*Description of the task*.
Please return the lines of the data that contain "text".

(Record extracts begins)

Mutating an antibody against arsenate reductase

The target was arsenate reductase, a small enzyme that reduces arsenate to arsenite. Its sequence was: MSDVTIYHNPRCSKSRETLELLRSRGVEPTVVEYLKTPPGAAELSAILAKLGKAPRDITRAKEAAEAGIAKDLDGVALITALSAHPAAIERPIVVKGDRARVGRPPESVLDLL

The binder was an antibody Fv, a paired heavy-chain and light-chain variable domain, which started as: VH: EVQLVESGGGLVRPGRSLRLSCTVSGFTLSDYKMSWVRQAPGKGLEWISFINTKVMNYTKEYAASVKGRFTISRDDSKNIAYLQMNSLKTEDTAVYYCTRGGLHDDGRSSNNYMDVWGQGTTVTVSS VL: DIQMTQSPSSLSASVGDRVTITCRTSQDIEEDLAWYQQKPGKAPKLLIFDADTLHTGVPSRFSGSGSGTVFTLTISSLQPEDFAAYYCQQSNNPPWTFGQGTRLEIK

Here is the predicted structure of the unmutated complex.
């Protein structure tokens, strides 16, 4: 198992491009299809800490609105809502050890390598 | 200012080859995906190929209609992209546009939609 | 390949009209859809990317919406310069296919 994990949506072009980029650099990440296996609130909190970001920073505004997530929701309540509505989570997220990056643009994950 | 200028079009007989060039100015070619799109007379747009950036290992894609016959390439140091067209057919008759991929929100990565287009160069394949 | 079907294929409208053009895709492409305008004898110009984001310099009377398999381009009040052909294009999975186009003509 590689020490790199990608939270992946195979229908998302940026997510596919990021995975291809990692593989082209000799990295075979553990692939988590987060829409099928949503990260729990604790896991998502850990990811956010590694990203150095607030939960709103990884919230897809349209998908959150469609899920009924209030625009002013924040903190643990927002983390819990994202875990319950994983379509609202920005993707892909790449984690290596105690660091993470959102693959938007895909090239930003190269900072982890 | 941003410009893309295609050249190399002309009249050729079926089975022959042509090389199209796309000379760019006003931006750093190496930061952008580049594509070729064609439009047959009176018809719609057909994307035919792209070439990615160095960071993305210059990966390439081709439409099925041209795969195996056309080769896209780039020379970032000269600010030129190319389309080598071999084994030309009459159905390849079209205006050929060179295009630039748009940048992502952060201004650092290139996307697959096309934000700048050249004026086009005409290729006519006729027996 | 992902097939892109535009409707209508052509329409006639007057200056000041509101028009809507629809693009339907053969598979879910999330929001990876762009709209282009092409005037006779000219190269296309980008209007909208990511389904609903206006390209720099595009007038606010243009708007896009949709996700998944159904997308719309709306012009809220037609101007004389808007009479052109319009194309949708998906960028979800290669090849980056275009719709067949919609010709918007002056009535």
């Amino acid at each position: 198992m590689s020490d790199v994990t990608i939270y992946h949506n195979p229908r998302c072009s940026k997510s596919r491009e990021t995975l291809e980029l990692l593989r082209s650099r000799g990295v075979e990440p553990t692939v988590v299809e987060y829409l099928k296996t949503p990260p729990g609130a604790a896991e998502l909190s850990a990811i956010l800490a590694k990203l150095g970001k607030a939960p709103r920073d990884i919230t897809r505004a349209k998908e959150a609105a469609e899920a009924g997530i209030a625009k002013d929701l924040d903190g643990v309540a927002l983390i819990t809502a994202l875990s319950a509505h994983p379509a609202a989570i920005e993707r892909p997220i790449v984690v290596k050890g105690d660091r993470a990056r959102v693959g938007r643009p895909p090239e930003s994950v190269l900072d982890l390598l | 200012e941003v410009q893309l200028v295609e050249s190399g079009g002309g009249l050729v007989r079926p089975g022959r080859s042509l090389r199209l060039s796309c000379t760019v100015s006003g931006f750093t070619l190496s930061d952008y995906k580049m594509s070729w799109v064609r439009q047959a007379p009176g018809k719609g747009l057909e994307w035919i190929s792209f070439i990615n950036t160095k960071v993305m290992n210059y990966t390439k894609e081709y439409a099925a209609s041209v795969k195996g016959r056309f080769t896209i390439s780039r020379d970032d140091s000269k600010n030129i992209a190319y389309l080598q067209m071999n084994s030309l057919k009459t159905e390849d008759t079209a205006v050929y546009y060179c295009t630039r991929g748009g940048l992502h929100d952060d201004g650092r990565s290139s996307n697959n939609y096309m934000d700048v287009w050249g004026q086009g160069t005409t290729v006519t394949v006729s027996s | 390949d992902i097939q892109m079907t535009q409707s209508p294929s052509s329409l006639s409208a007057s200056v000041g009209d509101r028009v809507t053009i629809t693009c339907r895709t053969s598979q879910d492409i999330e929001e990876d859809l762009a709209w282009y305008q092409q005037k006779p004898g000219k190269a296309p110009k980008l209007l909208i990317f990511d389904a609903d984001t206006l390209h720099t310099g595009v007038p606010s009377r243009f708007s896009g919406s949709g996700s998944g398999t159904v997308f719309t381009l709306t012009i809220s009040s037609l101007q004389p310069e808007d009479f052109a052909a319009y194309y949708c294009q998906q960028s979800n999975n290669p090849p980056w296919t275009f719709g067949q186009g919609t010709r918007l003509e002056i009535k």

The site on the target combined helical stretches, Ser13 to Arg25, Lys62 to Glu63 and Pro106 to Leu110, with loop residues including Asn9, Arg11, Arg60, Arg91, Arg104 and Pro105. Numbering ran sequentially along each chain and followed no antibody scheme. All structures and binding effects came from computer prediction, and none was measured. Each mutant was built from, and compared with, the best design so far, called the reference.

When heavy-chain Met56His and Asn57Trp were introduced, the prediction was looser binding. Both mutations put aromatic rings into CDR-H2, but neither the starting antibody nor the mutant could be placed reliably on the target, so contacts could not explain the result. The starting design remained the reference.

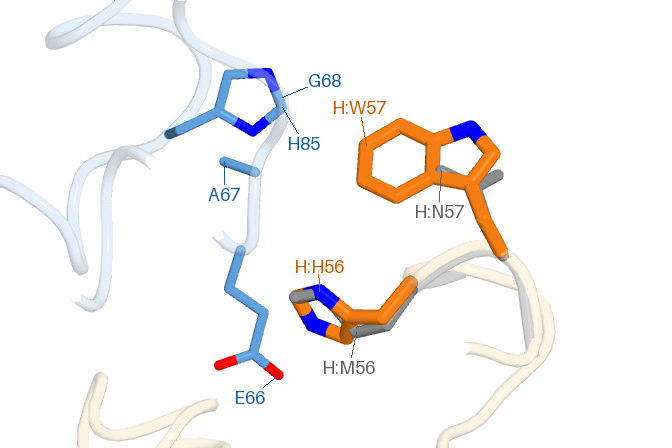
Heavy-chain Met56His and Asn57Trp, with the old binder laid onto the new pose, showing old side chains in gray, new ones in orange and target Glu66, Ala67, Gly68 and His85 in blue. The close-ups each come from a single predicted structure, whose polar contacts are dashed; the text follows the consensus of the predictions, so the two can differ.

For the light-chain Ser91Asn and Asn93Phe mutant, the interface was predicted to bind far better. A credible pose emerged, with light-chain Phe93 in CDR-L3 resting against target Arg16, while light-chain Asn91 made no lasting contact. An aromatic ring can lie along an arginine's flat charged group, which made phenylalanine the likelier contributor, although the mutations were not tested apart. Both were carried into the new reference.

(Record extracts ends)
(Record extracts begins)

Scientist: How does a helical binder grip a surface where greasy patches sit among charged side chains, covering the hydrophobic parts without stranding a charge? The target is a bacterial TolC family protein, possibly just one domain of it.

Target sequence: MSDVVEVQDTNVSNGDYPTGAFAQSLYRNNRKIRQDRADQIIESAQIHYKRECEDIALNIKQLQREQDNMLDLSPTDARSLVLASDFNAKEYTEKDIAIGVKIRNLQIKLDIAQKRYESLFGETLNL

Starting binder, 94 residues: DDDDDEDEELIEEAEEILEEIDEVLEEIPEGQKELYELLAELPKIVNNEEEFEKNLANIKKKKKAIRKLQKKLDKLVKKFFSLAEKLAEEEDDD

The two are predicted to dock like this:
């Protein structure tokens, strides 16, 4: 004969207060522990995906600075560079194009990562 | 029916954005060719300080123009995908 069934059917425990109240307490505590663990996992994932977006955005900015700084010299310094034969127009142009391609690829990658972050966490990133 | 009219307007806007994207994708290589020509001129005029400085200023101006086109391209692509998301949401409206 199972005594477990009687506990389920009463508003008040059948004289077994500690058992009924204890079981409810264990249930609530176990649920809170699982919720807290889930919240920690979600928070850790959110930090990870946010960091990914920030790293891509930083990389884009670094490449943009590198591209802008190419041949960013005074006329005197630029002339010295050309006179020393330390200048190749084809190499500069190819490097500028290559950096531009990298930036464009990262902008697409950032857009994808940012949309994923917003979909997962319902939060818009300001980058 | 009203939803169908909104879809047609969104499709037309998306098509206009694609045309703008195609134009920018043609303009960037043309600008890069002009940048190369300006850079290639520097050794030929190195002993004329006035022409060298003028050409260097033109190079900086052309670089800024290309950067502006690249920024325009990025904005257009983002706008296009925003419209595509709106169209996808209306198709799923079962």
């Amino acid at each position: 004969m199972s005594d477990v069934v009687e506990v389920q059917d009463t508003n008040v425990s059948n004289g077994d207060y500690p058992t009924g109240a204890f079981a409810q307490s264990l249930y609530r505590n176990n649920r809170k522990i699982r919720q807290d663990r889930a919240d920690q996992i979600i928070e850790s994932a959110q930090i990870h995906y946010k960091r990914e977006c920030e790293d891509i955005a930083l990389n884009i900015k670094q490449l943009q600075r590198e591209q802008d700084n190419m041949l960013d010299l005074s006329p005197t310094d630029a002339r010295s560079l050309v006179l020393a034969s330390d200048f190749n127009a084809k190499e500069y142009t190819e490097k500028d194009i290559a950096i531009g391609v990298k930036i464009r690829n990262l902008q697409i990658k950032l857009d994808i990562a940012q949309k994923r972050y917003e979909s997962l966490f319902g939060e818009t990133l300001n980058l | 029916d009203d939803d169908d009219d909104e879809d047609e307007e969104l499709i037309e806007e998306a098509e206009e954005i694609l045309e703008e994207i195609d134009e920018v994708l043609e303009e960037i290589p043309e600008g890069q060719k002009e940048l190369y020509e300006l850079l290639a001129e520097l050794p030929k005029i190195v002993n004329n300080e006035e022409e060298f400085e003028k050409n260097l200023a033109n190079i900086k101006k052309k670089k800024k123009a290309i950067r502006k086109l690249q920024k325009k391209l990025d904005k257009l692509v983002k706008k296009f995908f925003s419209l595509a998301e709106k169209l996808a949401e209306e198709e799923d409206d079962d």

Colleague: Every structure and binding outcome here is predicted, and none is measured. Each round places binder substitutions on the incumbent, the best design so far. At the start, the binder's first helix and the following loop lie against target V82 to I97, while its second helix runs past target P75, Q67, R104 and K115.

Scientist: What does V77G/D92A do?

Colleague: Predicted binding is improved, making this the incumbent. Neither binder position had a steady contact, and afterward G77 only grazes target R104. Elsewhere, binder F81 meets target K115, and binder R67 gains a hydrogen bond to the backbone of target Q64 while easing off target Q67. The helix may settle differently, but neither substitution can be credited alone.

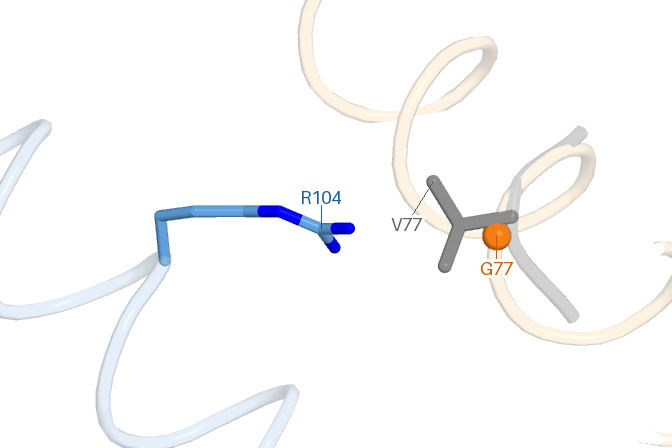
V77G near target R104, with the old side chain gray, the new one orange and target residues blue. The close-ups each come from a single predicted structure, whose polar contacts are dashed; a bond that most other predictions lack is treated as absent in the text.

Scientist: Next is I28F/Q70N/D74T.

(Record extracts ends)

*Response below*.
Heavy-chain Met56His and Asn57Trp, with the old binder laid onto the new pose, showing old side chains in gray, new ones in orange and target Glu66, Ala67, Gly68 and His85 in blue. The close-ups each come from a single predicted structure, whose polar contacts are dashed; the text follows the consensus of the predictions, so the two can differ.
V77G near target R104, with the old side chain gray, the new one orange and target residues blue. The close-ups each come from a single predicted structure, whose polar contacts are dashed; a bond that most other predictions lack is treated as absent in the text.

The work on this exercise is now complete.